▶ Task item:
Pull out every line with the word "lead" from the entries below.
BEGIN Data extracts
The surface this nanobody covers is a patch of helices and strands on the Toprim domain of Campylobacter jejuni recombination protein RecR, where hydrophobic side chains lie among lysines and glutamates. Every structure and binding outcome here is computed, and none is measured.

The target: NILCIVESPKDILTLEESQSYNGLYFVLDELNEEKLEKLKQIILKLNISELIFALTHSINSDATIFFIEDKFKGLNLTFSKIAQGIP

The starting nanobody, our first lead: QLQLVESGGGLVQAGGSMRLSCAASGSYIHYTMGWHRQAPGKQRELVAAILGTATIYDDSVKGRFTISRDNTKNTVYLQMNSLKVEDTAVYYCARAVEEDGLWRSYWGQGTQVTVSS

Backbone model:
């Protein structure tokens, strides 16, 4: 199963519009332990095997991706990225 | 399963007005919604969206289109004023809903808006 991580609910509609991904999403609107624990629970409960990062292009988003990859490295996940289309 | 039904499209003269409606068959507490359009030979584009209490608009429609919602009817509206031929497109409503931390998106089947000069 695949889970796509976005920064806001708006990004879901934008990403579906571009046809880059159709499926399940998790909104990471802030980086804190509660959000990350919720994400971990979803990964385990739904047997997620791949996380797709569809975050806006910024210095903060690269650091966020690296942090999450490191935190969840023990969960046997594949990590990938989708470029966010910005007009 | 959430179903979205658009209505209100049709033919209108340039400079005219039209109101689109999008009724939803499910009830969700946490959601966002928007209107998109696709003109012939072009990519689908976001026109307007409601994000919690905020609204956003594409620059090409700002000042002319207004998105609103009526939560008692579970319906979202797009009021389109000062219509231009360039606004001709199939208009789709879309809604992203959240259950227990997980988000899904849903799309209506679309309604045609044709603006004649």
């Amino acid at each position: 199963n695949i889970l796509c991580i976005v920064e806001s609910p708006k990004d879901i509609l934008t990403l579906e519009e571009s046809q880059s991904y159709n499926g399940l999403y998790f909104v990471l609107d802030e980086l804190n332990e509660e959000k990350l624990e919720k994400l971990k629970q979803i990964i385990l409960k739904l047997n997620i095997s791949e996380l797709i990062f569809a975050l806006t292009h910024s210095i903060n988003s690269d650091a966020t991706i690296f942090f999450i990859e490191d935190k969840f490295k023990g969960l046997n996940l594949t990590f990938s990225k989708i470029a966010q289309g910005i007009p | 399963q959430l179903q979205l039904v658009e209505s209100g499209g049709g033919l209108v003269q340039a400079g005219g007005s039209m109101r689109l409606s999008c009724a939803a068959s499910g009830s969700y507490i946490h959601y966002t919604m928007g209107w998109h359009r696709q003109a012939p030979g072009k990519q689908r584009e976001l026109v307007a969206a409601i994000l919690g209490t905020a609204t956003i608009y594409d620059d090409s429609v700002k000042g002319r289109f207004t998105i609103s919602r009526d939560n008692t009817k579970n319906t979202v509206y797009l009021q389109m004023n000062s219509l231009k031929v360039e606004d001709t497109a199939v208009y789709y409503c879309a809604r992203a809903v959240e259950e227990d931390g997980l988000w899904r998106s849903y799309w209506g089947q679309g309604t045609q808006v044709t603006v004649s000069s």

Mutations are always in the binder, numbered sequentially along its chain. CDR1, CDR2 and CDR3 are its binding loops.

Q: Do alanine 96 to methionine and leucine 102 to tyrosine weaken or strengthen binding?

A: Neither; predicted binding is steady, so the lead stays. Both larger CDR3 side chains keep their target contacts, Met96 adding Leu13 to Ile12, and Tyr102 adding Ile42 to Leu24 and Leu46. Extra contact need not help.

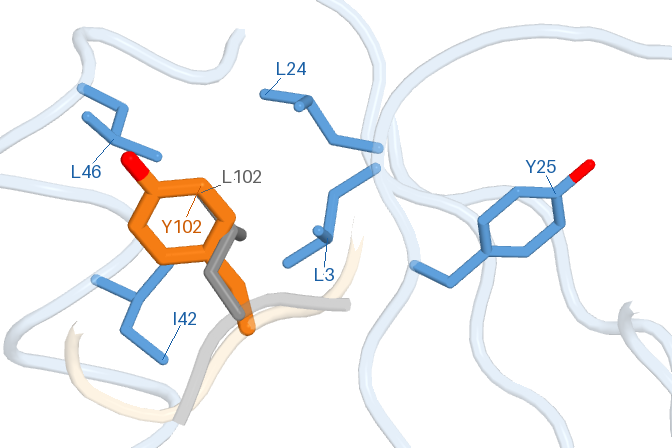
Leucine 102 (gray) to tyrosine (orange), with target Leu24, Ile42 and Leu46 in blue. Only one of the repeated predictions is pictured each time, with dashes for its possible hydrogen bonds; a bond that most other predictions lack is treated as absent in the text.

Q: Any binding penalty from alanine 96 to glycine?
END Data extracts
▶ Task response:
The starting nanobody, our first lead: QLQLVESGGGLVQAGGSMRLSCAASGSYIHYTMGWHRQAPGKQRELVAAILGTATIYDDSVKGRFTISRDNTKNTVYLQMNSLKVEDTAVYYCARAVEEDGLWRSYWGQGTQVTVSS
A: Neither; predicted binding is steady, so the lead stays. Both larger CDR3 side chains keep their target contacts, Met96 adding Leu13 to Ile12, and Tyr102 adding Ile42 to Leu24 and Leu46. Extra contact need not help.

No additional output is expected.